Tuesday, November 23, 2010

A Gentleman's Guide to Cheap Food

When's the last time you spent $10 on a meal? All the time, right? Hard to go out to eat and spend any less than $10 on yourself, usually more, perfectly ordinary, to be expected, part of the day to day marvel of living and eating, appearing in public with your friends at establishments with menus where they actually bring the food right to you.

That was then and this is now, bub. As a non-working member of the new poor, you must have the skill to prepare three meals a day at a buck apiece. Whether you're getting about $100 a month for one or about $300 a month for a family of three, it usually works out that they expect humans in the US to be able to feed themselves on three dollars a day.

They used to be called Food Stamps, but the government found it much cheaper and convenient to switch to a credit card system called EBT. No more food stamps, which means you get to feel like you're still rich, with a working credit card and all. It also means no more buying fantastic cheap fruit from roadside Mexicans with crates of oranges and mangos who used to accept food stamps but can't accept EBTs.

So let's say you and your two kids have got your $10 a day, one of your old meals divided by nine, a little more than $1 per person per meal per day. You know what? You can do it. It's all figured out. Here's all you have to do…

· Give yourself a daily budget and shop daily instead of weekly, keeping a sharp eye out for sales. Your entire month's cash allotment is already gone the second you get it on things like rent and utilities, though sometimes, if you're extra prudent, you might have $20 left over for a spending spree on things like soap.

· If you have access to storage, a cabinet, or a luxury like a refrigerator and freezer, spend half your monthly allotment all at once to take advantage of bulk discounts on things you can store. Then give yourself a daily budget, $5.00, and shop daily for perishables. Get milk, lettuce, carrots, tomatoes, potatoes, some kind of meat depending upon what's on sale, aha, this week, beef back ribs $1.00 a pound, pester the meat man till he finds one that’s exactly three pounds because everything you buy is going to be divided by three, perfect, two ribs apiece plus some of those potatoes equals a meal at a bit more than a buck apiece.

· Buy two gallons of real milk and five pounds of powdered milk which, strangely enough, once mixed, ends up costing almost exact the same as the fresh stuff. This will save you money in transportation to the store. Every penny counts. After you've used a half of a gallon container, add three cups of powdered milk and water to the rest, filling it back up all the way with water.
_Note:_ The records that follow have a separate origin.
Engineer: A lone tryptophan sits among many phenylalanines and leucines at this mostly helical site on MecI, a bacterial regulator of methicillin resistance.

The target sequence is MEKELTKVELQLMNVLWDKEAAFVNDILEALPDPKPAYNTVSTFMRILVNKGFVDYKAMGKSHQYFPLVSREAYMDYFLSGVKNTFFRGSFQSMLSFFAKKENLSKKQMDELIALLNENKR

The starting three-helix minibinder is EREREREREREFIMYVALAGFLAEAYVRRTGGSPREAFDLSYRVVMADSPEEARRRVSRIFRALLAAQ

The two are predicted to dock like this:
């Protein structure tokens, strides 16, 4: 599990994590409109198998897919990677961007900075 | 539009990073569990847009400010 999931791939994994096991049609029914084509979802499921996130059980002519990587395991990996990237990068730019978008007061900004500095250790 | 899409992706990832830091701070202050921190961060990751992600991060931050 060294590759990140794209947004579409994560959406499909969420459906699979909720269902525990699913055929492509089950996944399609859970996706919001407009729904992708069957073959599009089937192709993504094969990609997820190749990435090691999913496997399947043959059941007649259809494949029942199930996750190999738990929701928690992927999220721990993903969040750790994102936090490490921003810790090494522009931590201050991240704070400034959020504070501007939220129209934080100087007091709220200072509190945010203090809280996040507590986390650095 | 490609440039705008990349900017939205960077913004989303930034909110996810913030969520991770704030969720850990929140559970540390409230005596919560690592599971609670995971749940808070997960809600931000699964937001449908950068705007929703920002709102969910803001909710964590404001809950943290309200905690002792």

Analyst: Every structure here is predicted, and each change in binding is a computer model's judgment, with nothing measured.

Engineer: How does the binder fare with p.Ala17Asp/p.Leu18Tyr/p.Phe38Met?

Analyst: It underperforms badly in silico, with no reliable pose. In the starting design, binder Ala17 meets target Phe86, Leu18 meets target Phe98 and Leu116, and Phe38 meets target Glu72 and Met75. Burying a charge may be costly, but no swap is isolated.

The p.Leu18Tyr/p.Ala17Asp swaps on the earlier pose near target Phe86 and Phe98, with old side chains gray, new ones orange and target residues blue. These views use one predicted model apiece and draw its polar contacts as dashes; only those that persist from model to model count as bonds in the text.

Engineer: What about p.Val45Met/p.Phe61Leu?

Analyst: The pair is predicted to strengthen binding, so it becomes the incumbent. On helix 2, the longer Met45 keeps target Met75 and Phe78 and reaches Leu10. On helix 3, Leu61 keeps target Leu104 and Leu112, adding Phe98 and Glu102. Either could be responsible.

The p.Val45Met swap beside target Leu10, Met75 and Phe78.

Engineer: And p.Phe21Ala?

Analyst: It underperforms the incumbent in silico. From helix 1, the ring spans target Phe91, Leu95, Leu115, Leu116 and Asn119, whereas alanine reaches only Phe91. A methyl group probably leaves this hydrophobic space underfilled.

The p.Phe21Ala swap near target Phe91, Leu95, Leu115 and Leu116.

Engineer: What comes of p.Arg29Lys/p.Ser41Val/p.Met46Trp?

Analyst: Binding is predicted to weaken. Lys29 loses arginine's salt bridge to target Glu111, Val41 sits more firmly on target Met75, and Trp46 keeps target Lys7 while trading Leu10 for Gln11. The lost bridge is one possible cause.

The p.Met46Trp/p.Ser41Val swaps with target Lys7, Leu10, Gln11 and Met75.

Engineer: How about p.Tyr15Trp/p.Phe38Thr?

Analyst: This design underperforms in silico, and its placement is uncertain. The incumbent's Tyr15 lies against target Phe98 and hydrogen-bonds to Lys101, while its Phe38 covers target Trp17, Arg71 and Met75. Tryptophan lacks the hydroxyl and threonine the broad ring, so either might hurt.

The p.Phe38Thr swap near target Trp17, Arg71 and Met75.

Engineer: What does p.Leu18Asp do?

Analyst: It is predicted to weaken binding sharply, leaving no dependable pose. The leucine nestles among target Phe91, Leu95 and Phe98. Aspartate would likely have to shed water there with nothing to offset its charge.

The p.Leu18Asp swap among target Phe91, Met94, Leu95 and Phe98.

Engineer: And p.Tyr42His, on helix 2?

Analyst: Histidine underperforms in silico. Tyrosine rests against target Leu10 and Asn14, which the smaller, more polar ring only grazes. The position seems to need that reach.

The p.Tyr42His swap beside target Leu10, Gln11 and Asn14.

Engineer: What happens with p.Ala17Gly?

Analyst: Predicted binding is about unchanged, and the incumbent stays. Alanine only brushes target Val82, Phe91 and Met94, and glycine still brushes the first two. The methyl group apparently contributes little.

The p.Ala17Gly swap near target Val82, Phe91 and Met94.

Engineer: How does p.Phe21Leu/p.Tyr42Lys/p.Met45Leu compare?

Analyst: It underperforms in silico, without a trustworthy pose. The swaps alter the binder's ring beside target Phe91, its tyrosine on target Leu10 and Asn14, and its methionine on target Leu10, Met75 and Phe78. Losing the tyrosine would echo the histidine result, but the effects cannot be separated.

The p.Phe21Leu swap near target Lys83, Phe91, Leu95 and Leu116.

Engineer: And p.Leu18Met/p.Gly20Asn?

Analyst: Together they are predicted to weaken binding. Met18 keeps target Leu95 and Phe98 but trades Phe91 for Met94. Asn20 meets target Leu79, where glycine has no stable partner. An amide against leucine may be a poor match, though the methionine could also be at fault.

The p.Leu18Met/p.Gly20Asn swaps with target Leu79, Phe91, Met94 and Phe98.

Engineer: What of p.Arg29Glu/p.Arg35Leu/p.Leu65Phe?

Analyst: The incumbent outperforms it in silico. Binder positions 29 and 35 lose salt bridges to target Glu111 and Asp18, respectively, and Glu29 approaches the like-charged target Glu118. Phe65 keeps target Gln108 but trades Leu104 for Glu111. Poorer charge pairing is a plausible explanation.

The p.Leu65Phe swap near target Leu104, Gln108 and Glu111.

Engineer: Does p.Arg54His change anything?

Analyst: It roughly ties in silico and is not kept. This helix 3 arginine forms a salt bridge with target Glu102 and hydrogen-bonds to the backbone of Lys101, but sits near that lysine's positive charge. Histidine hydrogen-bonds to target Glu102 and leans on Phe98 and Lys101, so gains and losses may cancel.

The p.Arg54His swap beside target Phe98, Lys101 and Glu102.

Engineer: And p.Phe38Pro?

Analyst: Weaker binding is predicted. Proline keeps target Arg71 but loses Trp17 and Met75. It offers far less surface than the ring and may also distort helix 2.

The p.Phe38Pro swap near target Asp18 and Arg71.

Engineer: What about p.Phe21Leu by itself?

Turns each gallon into two and no one will notice the difference.

· Since food stamps only cover food items, how do you get other household items like soap and toilet paper and shampoo and bug spray and napkins and Kleenex and cat food? Glad you asked. Ever notice that all those items are the ones that give away the most coupons in the Sunday paper? You must always save enough change to buy the local Sunday newspaper, which contains coupons that can save you at least $20, making it your wise investment of the week. Do the crossword puzzle then throw the rest away, or save it to use instead of paper towels, which you can no longer afford.
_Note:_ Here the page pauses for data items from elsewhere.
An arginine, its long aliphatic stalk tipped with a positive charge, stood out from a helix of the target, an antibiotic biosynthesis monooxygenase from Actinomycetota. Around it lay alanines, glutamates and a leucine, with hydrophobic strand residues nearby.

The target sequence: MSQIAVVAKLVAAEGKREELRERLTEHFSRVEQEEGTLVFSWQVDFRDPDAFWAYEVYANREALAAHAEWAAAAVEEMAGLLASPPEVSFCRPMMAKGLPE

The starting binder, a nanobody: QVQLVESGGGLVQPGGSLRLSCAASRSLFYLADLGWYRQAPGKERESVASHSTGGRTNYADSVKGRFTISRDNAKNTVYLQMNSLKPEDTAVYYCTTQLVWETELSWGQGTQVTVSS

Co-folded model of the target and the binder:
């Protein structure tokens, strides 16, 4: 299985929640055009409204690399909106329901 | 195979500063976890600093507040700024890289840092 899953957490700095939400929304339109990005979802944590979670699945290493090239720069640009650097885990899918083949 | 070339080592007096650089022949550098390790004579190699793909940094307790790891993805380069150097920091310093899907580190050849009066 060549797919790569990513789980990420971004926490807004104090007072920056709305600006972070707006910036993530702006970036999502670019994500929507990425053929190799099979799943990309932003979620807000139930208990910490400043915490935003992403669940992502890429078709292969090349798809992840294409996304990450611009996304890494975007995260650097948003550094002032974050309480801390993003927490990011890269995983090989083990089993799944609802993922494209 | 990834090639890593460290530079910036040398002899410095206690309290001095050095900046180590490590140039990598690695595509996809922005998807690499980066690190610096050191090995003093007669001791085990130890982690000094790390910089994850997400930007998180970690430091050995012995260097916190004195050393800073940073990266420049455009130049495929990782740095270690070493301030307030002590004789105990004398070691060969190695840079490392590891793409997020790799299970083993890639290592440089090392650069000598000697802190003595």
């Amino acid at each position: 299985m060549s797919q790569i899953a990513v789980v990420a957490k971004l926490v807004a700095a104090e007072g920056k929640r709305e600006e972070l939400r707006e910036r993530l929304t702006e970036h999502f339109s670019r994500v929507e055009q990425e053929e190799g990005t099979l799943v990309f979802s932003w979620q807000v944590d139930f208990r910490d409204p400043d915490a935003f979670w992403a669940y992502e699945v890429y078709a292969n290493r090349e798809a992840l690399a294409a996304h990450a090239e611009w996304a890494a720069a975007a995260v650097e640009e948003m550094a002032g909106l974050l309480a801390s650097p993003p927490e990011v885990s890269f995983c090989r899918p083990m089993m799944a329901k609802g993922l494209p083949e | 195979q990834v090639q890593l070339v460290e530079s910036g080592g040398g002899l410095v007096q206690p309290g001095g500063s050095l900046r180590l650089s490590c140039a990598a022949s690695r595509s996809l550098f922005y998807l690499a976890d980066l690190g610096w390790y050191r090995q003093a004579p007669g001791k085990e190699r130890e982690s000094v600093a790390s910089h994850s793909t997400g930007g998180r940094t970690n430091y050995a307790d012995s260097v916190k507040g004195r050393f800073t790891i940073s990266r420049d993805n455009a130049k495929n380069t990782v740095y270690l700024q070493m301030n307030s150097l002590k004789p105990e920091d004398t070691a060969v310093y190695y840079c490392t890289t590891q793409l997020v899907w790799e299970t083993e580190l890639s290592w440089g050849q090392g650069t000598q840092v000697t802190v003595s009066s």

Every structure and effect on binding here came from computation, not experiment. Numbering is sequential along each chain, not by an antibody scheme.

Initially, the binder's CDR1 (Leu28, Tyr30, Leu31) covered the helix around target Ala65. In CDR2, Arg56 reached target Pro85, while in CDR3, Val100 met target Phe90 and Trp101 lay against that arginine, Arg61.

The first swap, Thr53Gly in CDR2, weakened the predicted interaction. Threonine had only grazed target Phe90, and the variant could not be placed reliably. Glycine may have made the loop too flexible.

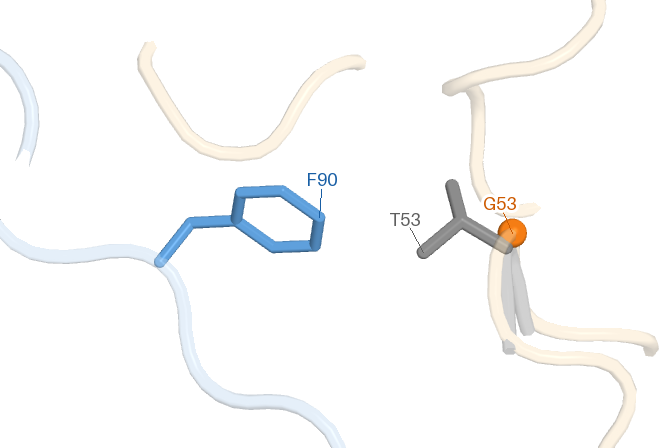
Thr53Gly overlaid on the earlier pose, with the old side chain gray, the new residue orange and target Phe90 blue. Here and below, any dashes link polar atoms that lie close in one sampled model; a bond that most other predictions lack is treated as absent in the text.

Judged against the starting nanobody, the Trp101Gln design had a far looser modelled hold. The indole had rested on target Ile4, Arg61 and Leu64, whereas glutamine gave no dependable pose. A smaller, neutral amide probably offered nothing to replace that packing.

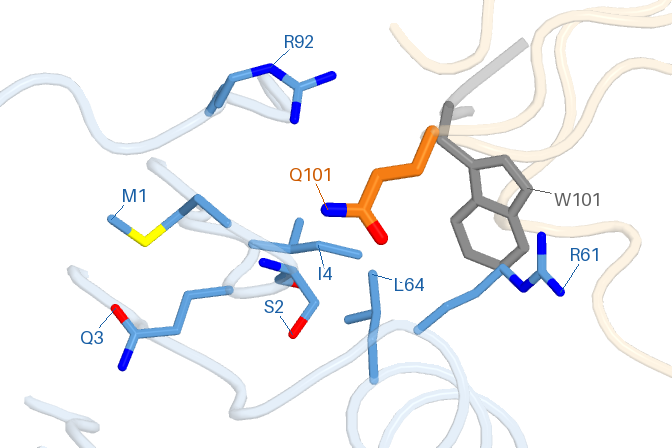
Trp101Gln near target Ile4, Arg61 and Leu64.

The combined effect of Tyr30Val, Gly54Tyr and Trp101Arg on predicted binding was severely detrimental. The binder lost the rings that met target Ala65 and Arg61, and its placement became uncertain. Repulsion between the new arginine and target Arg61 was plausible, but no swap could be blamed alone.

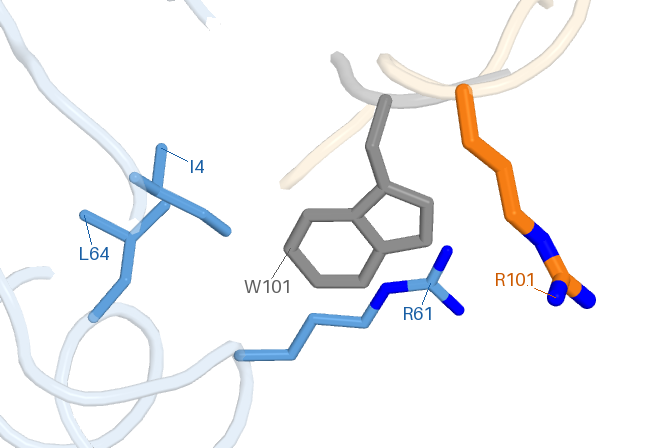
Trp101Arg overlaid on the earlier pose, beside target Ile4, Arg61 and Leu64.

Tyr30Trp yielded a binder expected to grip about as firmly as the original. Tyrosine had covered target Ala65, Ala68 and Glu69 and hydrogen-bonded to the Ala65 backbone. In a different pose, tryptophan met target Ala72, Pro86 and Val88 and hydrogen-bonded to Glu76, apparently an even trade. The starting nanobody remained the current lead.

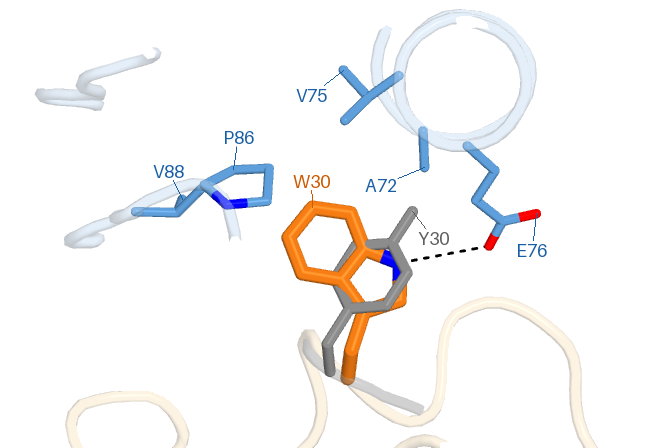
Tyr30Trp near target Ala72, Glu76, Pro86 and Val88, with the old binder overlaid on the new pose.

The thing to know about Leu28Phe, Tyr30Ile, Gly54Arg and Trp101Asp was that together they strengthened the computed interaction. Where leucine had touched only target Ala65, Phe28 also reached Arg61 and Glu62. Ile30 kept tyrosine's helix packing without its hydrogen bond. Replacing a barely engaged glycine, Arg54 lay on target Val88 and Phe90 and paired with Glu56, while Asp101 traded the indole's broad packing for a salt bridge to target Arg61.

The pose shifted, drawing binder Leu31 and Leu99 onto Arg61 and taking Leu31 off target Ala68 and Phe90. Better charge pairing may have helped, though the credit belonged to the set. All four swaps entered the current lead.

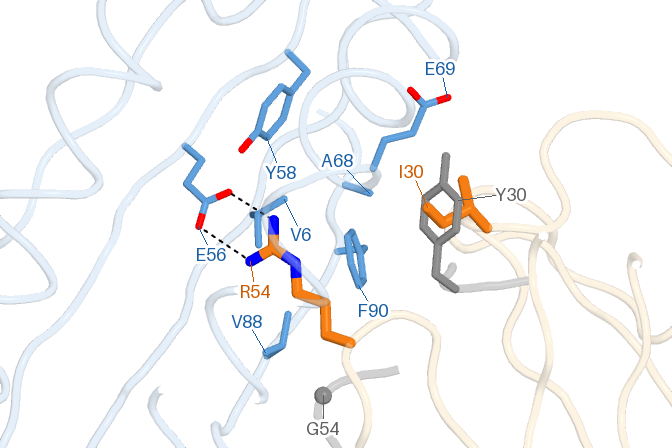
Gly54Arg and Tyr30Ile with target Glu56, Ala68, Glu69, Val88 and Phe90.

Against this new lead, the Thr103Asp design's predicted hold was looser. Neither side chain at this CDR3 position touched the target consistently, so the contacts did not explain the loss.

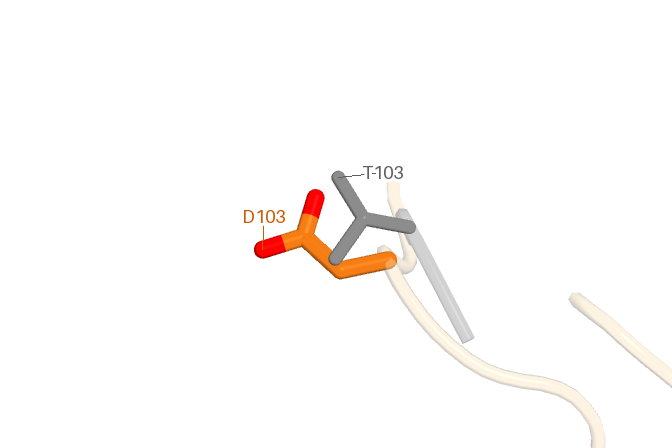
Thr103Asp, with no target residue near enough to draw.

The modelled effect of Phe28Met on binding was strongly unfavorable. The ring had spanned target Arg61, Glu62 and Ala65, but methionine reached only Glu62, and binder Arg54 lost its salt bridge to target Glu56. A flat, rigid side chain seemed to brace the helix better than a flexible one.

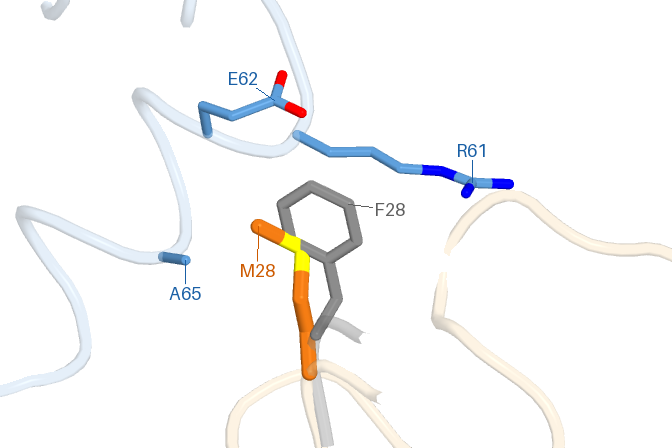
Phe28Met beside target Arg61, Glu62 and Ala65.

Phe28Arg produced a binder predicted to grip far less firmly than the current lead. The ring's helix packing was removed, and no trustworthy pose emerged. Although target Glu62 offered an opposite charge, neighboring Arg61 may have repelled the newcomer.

· Don't buy something if it's on sale and don't buy something if you've got a coupon. Only buy something if it's on sale AND you've got a coupon. Let's say you need toilet paper. You have no way of knowing which toilet paper is going to be on sale but there's always at least one, so you have to cut out every single toilet paper coupon from the paper, go to the store to see which one's on sale, then go through your coupons and hope you've got a coupon for that brand. If it's on sale for $2.25 and you've got a $1 off coupon which the store doubles, the toilet paper ends up costing only a quarter.

· A strange thing can happen to EBT food charges when they're used in a store that doubles coupons. This is a loophole that many states have fixed so you'll have to check it out for yourself. The manufacturer pays back the store for the stated savings on the coupon, say $1, which is subtracted from your total, and the store matches it with their own $1, which is also subtracted from your total as cash. Buy a $1 bottle of shampoo at the same time you use a $1 coupon for any item and the extra dollar somehow covers the cost of the shampoo, even though you're only using EBT food. You can even get cash back if you play your cards right. Most stores are on to this trick so you can only use it once. Make your purchase without using your coupons, turn to leave, then go "Hey, wait, I forgot to use my coupons." Since the transaction is over and there's no way to subtract the coupons from what you've already purchased, they will accept the coupons and pay you back in cash.

· Check out a box of 250 Kleenex. Now check out a container of 500 Napkins. If all you're doing is blowing your nose in it, why the hell are you paying twice as much for Kleenex? Because it's softer? Get over yourself. Save Kleenex for special occasions like dabbing a wound.

Sound complicated? It is. When you're got nothing, you spend half your time fighting to somehow make do with what you've got, then you do nothing else, ever, since everything there is to do costs money and you don't have any. Poverty is surprisingly hard work.